**TASK DIRECTIONS**: The lines to be copied are those below that contain "design".

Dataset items

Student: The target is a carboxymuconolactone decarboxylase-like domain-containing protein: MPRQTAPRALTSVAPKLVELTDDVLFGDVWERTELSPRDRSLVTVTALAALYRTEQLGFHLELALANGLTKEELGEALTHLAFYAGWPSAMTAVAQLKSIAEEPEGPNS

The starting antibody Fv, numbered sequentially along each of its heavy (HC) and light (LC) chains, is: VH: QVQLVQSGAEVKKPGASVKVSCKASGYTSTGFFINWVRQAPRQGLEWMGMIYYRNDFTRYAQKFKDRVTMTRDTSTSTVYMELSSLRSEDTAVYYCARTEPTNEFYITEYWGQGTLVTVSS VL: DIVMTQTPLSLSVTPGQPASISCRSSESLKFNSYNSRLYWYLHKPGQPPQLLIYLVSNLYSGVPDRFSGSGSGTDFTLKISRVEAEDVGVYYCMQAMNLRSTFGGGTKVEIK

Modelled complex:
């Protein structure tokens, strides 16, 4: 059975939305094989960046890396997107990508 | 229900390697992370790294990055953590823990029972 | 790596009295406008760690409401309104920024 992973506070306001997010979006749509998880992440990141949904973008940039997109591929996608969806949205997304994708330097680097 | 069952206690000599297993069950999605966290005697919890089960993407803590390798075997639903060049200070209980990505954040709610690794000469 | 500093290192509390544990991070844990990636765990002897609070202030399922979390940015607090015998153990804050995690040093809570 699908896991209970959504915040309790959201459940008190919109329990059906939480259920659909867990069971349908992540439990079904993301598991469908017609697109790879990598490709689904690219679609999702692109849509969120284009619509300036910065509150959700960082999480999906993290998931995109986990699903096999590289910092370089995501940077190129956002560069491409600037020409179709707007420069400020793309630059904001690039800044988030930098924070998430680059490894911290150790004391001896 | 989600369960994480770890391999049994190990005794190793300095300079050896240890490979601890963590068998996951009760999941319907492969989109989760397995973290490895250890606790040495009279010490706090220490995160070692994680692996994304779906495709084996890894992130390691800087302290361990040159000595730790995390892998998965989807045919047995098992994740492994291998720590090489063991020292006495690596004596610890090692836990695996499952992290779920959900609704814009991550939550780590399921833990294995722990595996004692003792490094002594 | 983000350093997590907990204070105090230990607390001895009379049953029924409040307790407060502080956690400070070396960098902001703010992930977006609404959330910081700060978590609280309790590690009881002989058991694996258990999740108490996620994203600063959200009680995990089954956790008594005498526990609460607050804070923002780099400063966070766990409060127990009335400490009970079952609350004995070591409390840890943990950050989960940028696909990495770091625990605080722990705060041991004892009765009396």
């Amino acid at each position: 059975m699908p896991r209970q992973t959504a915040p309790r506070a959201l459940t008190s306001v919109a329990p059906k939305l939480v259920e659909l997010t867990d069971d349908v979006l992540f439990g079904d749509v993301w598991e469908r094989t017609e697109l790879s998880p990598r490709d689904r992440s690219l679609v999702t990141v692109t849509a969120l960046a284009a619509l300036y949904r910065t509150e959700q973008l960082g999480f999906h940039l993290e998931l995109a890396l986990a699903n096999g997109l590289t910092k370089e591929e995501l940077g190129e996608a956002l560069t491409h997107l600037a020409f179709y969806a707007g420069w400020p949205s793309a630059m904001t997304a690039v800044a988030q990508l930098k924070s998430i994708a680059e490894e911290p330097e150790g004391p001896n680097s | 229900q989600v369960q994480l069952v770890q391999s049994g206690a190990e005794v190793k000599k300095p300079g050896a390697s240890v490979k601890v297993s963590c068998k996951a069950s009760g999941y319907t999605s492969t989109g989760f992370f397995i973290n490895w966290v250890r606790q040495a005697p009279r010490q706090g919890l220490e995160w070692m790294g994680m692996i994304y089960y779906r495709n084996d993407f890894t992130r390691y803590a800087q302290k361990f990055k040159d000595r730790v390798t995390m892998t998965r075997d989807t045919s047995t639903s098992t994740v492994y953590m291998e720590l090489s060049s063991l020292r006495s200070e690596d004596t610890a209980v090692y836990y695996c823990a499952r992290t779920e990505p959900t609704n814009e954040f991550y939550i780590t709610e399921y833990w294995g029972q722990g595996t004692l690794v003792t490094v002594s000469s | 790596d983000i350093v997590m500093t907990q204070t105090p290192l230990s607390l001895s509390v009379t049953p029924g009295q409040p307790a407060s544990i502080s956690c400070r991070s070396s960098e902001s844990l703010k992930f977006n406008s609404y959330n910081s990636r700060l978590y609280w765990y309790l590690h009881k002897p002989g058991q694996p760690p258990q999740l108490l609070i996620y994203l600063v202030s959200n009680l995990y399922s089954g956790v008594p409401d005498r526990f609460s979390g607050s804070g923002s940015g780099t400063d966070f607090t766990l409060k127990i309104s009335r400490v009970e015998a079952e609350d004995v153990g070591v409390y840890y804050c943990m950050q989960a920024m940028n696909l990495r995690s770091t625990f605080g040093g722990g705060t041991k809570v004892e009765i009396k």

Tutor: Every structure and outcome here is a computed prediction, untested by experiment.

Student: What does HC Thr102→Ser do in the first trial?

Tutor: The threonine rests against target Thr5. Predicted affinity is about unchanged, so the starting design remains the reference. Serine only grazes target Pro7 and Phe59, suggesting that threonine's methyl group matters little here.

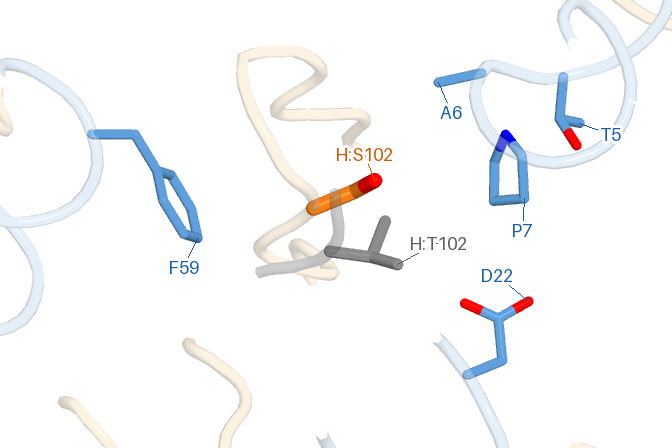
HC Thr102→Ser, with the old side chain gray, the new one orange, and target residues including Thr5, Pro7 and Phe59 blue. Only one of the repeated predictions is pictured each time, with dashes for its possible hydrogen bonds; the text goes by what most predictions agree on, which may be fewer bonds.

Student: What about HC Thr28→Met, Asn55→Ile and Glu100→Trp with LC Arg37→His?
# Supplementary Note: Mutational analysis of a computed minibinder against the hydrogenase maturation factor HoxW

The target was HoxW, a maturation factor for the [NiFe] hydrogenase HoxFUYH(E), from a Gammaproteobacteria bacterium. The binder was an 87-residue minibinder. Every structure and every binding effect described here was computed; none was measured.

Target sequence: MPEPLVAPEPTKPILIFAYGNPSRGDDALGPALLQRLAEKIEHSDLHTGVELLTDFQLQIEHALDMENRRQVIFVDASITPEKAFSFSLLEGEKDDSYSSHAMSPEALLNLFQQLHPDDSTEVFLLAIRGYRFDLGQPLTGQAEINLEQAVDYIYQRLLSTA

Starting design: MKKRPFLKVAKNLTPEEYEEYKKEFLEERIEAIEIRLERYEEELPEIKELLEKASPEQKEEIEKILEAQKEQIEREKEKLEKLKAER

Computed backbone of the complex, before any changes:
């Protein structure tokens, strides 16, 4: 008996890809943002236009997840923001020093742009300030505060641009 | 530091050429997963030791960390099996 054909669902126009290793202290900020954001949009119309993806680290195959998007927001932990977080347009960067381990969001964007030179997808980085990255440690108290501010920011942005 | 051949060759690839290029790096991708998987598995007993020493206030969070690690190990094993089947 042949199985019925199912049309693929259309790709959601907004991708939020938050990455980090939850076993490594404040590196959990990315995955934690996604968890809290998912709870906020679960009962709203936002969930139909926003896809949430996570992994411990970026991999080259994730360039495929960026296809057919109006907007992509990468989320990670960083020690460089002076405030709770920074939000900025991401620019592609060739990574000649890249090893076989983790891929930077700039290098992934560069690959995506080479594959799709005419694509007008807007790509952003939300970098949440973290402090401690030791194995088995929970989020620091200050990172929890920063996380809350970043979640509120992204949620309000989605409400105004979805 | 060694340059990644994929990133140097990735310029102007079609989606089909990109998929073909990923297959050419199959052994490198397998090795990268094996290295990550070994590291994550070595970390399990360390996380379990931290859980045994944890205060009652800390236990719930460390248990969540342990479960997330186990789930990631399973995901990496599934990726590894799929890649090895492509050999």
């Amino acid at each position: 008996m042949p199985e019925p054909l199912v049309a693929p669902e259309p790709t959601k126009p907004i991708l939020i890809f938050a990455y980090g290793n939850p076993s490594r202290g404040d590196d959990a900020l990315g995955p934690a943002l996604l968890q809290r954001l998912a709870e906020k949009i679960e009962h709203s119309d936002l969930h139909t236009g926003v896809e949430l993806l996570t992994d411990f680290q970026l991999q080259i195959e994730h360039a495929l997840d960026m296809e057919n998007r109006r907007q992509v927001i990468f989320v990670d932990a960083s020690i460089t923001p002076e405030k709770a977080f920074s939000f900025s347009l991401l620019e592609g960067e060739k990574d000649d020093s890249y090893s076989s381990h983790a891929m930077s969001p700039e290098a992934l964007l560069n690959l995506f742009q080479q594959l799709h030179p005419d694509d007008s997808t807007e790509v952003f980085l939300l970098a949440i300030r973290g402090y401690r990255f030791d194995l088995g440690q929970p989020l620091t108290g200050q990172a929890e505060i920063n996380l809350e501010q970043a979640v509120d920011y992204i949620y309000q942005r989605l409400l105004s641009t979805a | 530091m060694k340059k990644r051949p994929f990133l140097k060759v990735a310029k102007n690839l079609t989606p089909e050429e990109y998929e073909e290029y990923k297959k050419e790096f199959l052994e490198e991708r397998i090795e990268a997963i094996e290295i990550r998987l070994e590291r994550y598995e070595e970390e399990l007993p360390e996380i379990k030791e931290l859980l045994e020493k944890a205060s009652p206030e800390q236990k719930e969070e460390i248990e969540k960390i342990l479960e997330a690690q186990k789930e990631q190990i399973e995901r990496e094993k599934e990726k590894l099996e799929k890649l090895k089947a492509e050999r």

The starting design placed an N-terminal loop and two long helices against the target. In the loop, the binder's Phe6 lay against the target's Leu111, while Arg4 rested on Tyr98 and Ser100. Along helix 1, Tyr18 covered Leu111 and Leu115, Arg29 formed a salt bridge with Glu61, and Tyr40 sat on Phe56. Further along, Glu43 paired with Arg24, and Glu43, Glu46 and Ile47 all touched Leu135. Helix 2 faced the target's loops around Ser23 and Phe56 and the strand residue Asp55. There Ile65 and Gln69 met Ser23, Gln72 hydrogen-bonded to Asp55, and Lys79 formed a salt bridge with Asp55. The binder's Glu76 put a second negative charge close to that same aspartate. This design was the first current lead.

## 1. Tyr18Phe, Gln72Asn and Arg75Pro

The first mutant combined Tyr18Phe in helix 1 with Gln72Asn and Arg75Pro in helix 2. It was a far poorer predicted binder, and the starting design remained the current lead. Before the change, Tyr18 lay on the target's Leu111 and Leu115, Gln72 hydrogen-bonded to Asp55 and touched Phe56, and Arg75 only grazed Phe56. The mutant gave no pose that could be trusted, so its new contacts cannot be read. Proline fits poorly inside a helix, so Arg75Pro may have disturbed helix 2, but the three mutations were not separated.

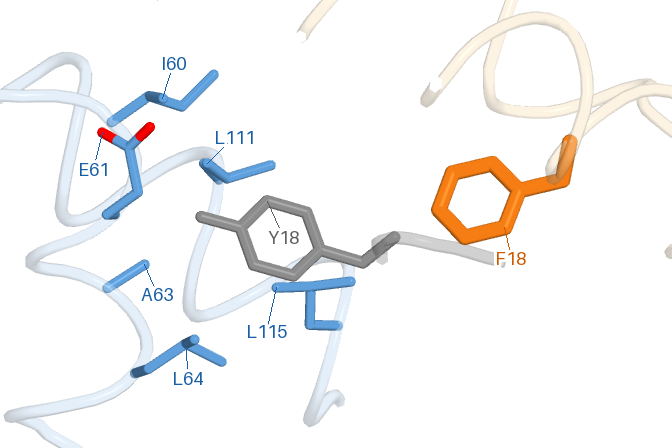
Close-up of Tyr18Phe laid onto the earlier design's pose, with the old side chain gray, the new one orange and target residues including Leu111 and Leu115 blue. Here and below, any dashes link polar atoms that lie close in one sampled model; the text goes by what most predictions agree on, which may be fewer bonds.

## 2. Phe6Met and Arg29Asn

**ANSWER BOX**:
Tutor: The threonine rests against target Thr5. Predicted affinity is about unchanged, so the starting design remains the reference. Serine only grazes target Pro7 and Phe59, suggesting that threonine's methyl group matters little here.
Starting design: MKKRPFLKVAKNLTPEEYEEYKKEFLEERIEAIEIRLERYEEELPEIKELLEKASPEQKEEIEKILEAQKEQIEREKEKLEKLKAER
The starting design placed an N-terminal loop and two long helices against the target. In the loop, the binder's Phe6 lay against the target's Leu111, while Arg4 rested on Tyr98 and Ser100. Along helix 1, Tyr18 covered Leu111 and Leu115, Arg29 formed a salt bridge with Glu61, and Tyr40 sat on Phe56. Further along, Glu43 paired with Arg24, and Glu43, Glu46 and Ile47 all touched Leu135. Helix 2 faced the target's loops around Ser23 and Phe56 and the strand residue Asp55. There Ile65 and Gln69 met Ser23, Gln72 hydrogen-bonded to Asp55, and Lys79 formed a salt bridge with Asp55. The binder's Glu76 put a second negative charge close to that same aspartate. This design was the first current lead.
The first mutant combined Tyr18Phe in helix 1 with Gln72Asn and Arg75Pro in helix 2. It was a far poorer predicted binder, and the starting design remained the current lead. Before the change, Tyr18 lay on the target's Leu111 and Leu115, Gln72 hydrogen-bonded to Asp55 and touched Phe56, and Arg75 only grazed Phe56. The mutant gave no pose that could be trusted, so its new contacts cannot be read. Proline fits poorly inside a helix, so Arg75Pro may have disturbed helix 2, but the three mutations were not separated.
Close-up of Tyr18Phe laid onto the earlier design's pose, with the old side chain gray, the new one orange and target residues including Leu111 and Leu115 blue. Here and below, any dashes link polar atoms that lie close in one sampled model; the text goes by what most predictions agree on, which may be fewer bonds.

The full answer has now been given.